For my first three years of rabbinical training I studied at Hebrew College in Boston in the States: a pluralist, trans-denominational programme unaffiliated to any one Jewish denomination, founded by Jewish theologian Arthur Green. In Boston I experienced the richness and diversity of American Jewish life and, at Hebrew College, the inspirational training of a programme in which creativity and imagination engender deep respect for tradition, love of learning and a vibrant optimism for the future of the Jewish people. I completed my rabbinic training at Leo Baeck College and received smicha (rabbinic ordination) in 2011. The next three years I taught Jewish Education at JCoSS, and served as rabbi at Middlesex New Synagogue, Glasgow Reform, Temple Israel in Cape Town and North Herts Liberal Jewish Community in Stevenage. Before coming to SWESRS, I served full-time as Assistant Rabbi to Rabbi Steven Katz at Hendon Reform in Danescroft. A perfect apprenticeship to arriving at SWESRS, which shares a similar profile to Hendon in many essential ways.

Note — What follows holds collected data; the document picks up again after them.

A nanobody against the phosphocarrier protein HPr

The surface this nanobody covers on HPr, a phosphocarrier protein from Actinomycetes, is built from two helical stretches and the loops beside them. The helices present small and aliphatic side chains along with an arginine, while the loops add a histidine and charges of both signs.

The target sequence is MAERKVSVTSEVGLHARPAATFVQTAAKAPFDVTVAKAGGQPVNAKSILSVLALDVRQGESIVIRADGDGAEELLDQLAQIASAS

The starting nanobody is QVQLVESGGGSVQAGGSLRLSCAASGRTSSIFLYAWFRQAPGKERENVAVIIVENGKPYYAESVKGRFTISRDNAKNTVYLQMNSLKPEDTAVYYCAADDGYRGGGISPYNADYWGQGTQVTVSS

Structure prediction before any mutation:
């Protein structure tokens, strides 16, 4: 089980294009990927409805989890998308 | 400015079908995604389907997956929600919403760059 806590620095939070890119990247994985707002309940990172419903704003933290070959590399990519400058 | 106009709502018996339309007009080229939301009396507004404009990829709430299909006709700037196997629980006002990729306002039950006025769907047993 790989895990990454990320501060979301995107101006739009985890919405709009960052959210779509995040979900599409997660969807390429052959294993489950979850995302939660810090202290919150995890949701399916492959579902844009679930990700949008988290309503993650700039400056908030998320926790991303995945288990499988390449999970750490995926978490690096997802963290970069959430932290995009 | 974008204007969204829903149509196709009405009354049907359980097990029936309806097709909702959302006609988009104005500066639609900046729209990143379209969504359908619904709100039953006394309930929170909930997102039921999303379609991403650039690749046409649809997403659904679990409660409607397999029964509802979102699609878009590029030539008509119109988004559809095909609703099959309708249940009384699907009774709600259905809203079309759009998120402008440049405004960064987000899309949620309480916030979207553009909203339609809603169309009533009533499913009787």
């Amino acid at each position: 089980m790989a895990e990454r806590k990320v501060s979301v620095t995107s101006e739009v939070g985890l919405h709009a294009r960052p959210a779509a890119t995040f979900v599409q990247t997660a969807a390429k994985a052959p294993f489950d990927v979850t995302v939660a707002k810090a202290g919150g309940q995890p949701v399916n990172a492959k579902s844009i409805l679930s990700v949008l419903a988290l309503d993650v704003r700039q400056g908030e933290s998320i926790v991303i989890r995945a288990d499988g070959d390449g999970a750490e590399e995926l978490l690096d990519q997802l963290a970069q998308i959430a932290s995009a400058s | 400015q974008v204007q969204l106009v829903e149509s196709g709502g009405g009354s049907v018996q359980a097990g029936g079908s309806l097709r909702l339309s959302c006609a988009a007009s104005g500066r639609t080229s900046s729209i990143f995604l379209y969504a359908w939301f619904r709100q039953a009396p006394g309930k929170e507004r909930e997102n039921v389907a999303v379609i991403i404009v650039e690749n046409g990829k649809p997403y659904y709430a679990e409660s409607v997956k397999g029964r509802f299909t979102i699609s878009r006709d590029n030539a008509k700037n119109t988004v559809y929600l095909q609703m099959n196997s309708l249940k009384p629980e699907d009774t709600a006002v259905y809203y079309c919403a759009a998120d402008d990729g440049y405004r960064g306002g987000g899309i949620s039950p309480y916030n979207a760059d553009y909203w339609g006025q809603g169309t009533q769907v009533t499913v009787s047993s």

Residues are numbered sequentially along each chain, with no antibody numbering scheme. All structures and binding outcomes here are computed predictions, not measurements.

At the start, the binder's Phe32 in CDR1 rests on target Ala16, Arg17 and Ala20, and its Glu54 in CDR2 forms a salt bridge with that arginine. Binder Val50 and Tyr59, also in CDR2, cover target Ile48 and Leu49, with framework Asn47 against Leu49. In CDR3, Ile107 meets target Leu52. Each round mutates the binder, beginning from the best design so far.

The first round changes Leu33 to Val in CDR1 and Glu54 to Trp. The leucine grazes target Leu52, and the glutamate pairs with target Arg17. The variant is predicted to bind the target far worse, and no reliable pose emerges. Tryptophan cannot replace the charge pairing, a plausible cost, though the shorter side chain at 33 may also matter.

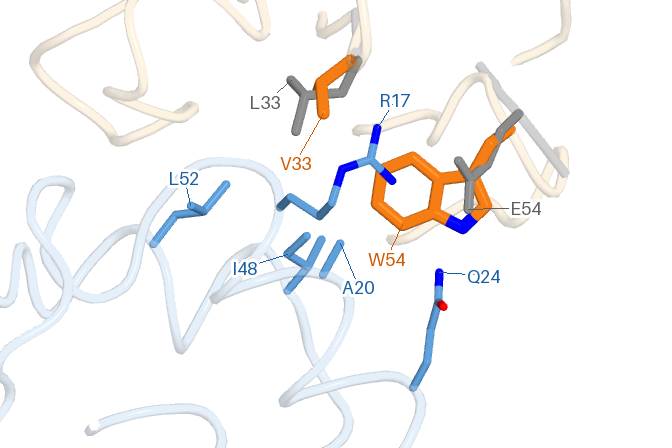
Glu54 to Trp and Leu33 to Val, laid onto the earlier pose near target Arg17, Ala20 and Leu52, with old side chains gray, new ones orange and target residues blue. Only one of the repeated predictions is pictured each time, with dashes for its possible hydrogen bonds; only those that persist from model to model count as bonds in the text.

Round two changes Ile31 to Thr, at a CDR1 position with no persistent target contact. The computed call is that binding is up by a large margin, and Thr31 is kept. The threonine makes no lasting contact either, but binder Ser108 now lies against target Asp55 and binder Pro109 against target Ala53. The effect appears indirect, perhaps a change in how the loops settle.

What have I learned from such a rich and diverse life experience? I hope to share the fruits of my life’s journey with you in every aspect of my service at SWESRS – directing loving attention to every encounter, every situation, every challenge, every celebration. I believe that everything happens for a reason, and I have perfect conviction that it is bashert that we have found each other.

Looking forward to a long and loving partnership ahead!